In a few minutes it passed. Later, I danced with Lynn for a long time and we had a really very nice conversation. I wanted to spin over to the MOH, but by then I felt too awkward.
Simon had no home. All weekend people had
been asking him, "Where do you live?" and Simon would be forced to answer,
"Nowhere." He had just received his Master's in Journalism from Northwestern,
had no job, and was just sort of drifting. So he lived nowhere.
The wedding reception was winding down and we stood under the stars, wondering what to do next. A little girl named Jade walked up to us, sizing us up. "How long is your hair when it's not in a pony tail?" She asked and I made a motion with my hand. "About this long."
She looked at Simon. "Your friend is tall," she informed him. "We noticed that," Simon replied.
Again she addressed me, "How old are you?" "Twenty-eight," I said. "How old are you?" she asked Simon. "Twenty six." "So he's older than you?" "Yep. Pretty much." "He doesn't look older than you." "Oh, well, thank you."

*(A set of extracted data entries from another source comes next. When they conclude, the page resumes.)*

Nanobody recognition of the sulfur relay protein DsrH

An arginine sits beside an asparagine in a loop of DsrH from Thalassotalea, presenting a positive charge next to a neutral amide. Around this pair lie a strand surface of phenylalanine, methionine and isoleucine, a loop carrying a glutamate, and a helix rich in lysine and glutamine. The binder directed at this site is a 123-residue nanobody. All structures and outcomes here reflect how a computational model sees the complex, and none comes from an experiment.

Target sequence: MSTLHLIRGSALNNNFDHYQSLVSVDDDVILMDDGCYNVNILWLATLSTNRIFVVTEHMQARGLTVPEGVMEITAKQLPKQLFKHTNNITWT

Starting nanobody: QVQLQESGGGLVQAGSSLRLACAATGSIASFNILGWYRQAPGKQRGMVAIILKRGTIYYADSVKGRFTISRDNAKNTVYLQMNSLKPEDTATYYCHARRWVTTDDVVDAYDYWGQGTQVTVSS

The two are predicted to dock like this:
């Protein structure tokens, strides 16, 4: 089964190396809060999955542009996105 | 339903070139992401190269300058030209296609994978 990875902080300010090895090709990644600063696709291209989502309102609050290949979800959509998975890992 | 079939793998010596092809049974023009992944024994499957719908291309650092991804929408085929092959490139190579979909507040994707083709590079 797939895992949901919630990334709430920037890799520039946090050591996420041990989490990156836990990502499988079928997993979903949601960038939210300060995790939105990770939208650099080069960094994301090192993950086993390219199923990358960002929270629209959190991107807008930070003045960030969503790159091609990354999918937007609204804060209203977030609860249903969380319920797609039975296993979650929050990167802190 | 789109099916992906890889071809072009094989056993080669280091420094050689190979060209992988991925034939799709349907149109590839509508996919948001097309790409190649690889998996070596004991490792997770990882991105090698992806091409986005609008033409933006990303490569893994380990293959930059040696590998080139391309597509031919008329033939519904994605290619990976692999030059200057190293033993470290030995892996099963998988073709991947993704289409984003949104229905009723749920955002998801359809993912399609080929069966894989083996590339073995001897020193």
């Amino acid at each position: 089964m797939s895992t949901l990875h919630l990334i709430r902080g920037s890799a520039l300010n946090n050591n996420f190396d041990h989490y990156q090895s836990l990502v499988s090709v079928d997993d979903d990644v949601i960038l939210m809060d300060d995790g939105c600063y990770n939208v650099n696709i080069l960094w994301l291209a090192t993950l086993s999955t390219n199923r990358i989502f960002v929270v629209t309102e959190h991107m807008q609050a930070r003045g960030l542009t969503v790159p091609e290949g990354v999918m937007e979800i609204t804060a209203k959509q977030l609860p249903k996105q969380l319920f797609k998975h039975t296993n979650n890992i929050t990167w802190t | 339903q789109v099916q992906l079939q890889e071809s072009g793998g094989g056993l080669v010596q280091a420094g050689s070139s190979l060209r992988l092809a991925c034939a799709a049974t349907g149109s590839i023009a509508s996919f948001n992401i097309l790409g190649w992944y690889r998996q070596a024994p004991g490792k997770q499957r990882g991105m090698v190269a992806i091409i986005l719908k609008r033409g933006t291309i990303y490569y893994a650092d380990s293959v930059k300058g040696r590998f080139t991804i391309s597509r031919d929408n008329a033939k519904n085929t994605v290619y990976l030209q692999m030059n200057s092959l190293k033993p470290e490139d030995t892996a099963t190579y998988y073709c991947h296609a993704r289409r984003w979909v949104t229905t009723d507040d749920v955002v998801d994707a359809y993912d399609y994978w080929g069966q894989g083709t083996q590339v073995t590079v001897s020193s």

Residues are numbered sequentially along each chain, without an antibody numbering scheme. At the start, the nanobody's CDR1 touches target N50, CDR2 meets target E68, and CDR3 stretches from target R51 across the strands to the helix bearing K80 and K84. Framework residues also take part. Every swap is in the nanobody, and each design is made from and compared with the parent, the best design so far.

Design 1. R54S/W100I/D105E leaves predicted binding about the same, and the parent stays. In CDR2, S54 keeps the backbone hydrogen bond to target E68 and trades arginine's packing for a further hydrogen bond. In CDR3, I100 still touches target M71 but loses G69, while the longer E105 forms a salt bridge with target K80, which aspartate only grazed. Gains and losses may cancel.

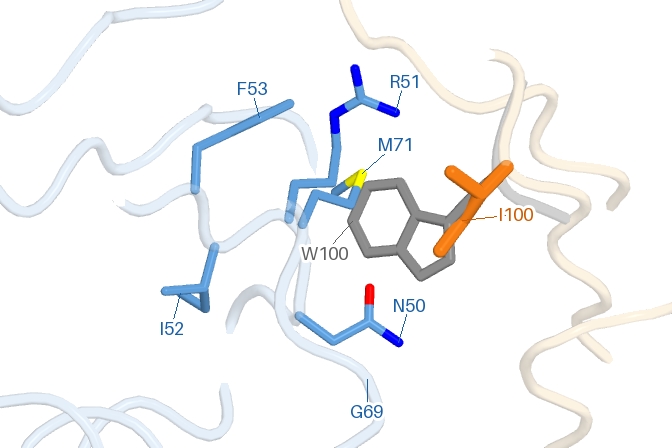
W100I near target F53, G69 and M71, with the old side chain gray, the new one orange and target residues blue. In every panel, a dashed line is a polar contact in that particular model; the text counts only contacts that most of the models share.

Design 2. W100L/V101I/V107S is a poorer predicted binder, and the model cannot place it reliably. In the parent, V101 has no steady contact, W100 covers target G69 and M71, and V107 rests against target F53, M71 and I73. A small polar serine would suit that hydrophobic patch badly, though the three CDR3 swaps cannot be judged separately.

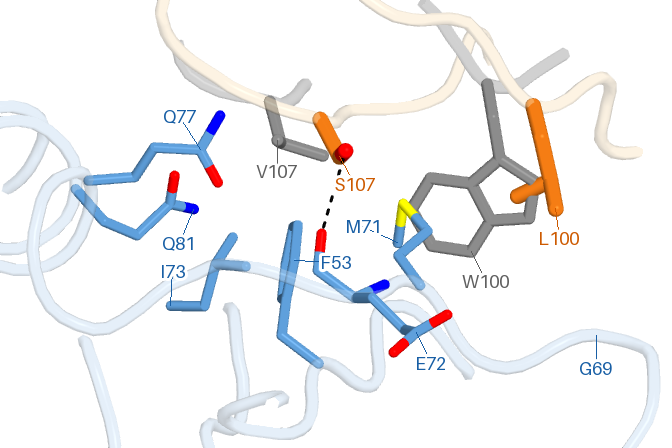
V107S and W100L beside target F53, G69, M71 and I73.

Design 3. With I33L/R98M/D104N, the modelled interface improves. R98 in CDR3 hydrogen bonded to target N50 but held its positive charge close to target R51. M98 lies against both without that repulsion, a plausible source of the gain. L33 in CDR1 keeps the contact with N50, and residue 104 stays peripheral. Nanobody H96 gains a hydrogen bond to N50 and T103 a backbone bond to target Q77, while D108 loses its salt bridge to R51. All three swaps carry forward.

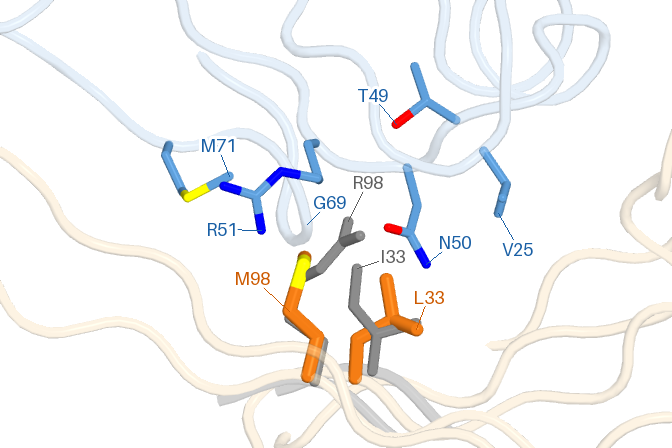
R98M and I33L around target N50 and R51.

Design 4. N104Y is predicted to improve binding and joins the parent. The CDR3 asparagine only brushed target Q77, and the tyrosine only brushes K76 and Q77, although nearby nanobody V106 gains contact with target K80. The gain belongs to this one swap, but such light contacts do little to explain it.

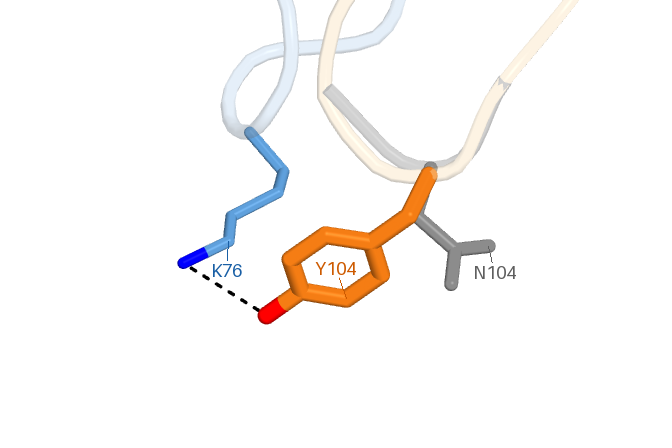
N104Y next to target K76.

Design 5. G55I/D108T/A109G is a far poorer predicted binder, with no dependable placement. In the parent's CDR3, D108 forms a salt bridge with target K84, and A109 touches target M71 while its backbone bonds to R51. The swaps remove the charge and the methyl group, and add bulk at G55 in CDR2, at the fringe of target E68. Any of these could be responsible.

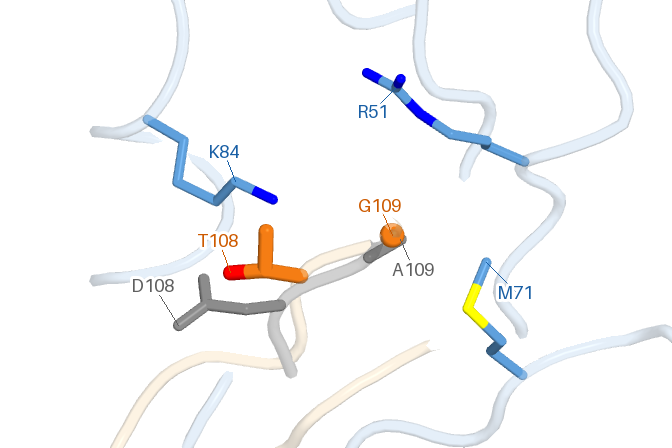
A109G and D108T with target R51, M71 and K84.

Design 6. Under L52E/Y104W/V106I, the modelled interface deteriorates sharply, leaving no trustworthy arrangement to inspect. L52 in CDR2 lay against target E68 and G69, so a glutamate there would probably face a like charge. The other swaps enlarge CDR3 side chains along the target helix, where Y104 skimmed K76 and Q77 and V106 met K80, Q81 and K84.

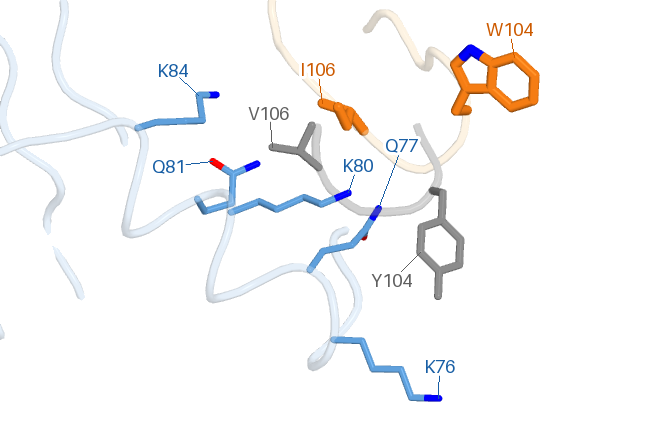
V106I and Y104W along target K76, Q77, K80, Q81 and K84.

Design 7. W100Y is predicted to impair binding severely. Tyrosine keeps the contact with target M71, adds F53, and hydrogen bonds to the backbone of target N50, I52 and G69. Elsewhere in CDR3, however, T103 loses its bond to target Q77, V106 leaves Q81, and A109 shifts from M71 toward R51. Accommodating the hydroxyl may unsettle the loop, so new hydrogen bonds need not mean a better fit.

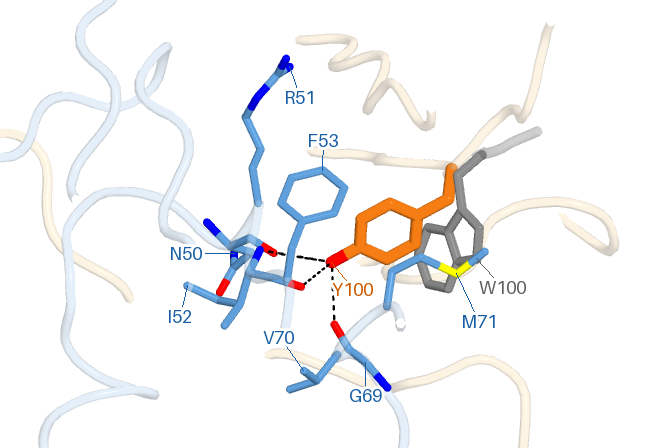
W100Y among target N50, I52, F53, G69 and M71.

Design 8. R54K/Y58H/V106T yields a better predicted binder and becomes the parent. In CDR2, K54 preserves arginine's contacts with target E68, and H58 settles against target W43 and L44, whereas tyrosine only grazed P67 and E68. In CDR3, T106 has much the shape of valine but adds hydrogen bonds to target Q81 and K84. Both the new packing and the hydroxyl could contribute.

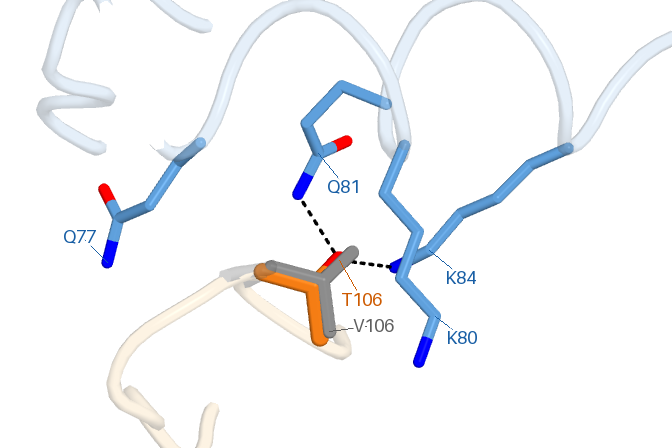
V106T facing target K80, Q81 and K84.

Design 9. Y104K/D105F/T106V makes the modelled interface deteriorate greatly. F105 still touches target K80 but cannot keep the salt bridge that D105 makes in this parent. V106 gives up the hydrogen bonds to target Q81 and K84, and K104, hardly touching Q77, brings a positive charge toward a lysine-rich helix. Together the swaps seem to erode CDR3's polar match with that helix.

"Where do you live?" She asked me. "Seattle," I smiled at Simon, knowing he was going to have to give her a really detailed explanation.
"Where do you live?" came the inevitable question. "Well, that's sort of hard to say." "What do mean, you don't know where you live?" "No, it's just that I really don't live anywhere right now." "You have to live somewhere." "No, really, right now I'm just basically living out of my car. You see I just graduated from college and haven't moved anywhere yet."
"Well, you need a house, like
him." She said, motioning toward me. "Oh?" Simon said. "Yes," she
went on, "you need a house with a bedroom and a sink."
Later I wrote to Dave, telling him that the only way that I would ever have a child is if I could get a guarantee that it would be like Jade. Dave wrote back, telling me that Jade has 10 rules for entering her room, one of which is: If you cannot behave in a reasonable manner you will be asked to leave and you will not win a prize.